Ora, quando se pensa em experimentação associa-se aos ratinhos de laboratório.
Os holandeses viram a possibilidade de essa experimentação ser de ordem social,
e para isso implementaram uma rede de venda de drogas leves - as "coffee-shops"
nascem na Holanda em finais dos anos setenta - no sentido de as separar das
drogas duras - a famosa lei de separação de mercados -, porque a pior coisa
que pode acontecer a um consumidor de cannabis, por exemplo, é ter de comprá-la
no mesmo local onde se vende heroína.
Mas essa disposição legal não entra em conflito com os convénios internacionais
e com a progressiva harmonização legislativa da União Europeia?
Sim, tal como entra em conflito a despenalização do consumo
em Portugal, porque a resolução de 1998 da ONU continua a criminalizar o consumo
de todas as drogas ilegais, e Portugal fugiu a isso. Se quiser, essa é uma espécie
de margem de liberdade que ainda sobra a cada estado.
De que forma séria e pedagógica se poderá abordar este tema nas escolas?

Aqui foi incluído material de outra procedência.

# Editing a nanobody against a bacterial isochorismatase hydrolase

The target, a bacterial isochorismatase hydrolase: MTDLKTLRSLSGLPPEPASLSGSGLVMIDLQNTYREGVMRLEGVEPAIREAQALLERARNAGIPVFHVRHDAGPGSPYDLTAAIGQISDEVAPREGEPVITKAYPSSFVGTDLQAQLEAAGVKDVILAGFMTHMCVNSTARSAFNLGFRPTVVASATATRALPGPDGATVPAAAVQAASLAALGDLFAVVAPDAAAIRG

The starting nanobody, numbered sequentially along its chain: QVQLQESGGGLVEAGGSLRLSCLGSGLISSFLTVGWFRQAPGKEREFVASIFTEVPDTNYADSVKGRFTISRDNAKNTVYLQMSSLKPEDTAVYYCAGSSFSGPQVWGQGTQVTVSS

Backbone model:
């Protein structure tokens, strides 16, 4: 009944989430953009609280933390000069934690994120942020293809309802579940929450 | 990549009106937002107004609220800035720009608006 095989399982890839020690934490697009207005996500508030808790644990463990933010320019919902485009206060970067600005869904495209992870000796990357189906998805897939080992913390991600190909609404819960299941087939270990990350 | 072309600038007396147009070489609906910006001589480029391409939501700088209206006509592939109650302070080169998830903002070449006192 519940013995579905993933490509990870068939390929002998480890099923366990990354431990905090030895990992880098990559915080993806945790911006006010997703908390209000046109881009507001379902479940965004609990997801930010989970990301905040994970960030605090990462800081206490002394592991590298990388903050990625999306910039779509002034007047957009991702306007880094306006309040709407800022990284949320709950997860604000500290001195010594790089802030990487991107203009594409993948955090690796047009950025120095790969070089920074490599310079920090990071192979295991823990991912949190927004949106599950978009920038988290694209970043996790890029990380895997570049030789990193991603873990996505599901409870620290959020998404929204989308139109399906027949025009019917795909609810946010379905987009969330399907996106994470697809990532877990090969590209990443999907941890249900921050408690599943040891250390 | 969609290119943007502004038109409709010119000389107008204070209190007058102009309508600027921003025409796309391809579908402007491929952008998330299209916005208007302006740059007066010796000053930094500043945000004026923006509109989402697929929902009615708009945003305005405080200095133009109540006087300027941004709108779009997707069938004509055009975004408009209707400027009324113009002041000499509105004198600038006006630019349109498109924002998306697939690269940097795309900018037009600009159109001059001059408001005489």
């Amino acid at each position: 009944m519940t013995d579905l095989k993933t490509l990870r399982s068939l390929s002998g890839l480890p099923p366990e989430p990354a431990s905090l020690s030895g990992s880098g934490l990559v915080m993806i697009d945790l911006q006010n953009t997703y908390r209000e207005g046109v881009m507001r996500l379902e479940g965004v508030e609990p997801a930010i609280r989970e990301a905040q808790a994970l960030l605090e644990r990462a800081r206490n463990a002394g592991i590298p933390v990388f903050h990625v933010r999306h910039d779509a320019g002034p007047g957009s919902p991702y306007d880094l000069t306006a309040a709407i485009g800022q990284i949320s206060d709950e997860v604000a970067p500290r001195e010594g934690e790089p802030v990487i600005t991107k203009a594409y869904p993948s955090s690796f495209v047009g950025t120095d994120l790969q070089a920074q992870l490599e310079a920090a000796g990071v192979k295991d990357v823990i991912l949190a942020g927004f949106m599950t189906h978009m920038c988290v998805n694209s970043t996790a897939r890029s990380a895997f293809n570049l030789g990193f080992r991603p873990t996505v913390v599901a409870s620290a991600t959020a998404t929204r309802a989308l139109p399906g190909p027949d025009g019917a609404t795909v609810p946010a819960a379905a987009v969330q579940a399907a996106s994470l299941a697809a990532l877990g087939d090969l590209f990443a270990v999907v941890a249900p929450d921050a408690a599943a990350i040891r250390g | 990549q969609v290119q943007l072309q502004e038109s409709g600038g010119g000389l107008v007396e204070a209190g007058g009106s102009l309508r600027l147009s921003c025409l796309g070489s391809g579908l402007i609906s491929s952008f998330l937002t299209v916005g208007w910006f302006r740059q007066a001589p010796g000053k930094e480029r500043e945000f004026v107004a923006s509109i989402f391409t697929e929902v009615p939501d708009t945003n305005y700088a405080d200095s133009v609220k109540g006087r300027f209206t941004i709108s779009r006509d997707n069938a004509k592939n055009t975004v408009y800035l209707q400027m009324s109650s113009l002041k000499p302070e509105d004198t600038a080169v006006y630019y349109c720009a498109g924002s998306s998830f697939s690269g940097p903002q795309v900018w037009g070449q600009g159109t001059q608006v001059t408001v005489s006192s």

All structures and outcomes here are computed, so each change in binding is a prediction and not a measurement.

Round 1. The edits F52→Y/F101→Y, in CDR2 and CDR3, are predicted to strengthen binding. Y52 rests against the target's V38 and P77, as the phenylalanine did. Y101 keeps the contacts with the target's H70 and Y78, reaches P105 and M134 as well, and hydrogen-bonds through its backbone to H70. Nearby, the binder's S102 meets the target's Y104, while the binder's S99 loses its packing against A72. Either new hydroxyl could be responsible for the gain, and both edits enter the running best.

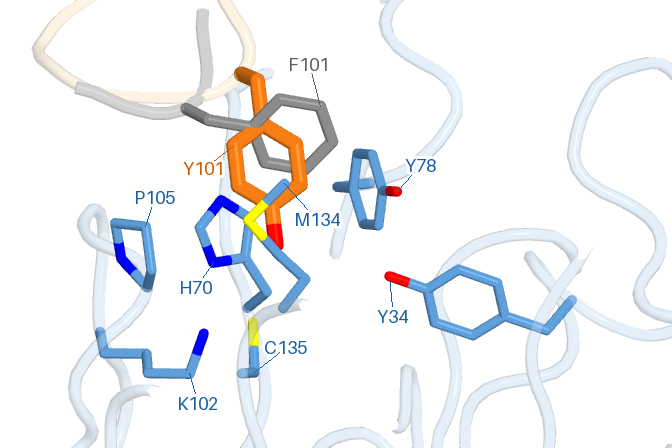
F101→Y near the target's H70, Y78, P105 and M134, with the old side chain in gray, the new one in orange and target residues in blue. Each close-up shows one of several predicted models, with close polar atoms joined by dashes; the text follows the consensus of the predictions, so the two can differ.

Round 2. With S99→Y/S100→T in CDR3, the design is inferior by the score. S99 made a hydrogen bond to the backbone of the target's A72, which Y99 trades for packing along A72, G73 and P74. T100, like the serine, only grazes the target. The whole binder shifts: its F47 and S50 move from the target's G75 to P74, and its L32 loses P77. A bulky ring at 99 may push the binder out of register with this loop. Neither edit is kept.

Pessoalmente, sou um desintervencionista. Considero que, em
assuntos como este, deverá ser o próprio sistema sócio-cultural, através da
integração expontânea de condutas, a incorporar esse conhecimento. Temos de
aprender a conviver com as drogas, porque elas não vão deixar de fazer parte
do nosso panorama sócio-cultural. É um aspecto que não deve ser diabolizado,
como tem sido até agora, nem entusiaticamente erigido em bandeira, como seria
numa sociedade às avessas desta. Qualquer coisa no meio termo, através de uma
educação responsável. E isso não se faz apenas na escola, mas também em casa
e na comunicação social, com uma atitude de cidadania responsável.
É uma questão que, a ser abordada na escola, não precisa de um curriculo próprio,
mas sempre que os adolescentes a despoletarem por curiosidade própria ser objecto
de discussões lúcidas, serenas; não porque queremos vender-lhes um pacote de
prevenção que importamos do Reino Unido. É preciso que os professores façam
um esforço de auto-formação para estarem à altura dos adolescentes e não sirvam
meramente para lhes inculcar uma mensagem negativa, de veiculação de medo, porque
isso já se percebeu que não resulta.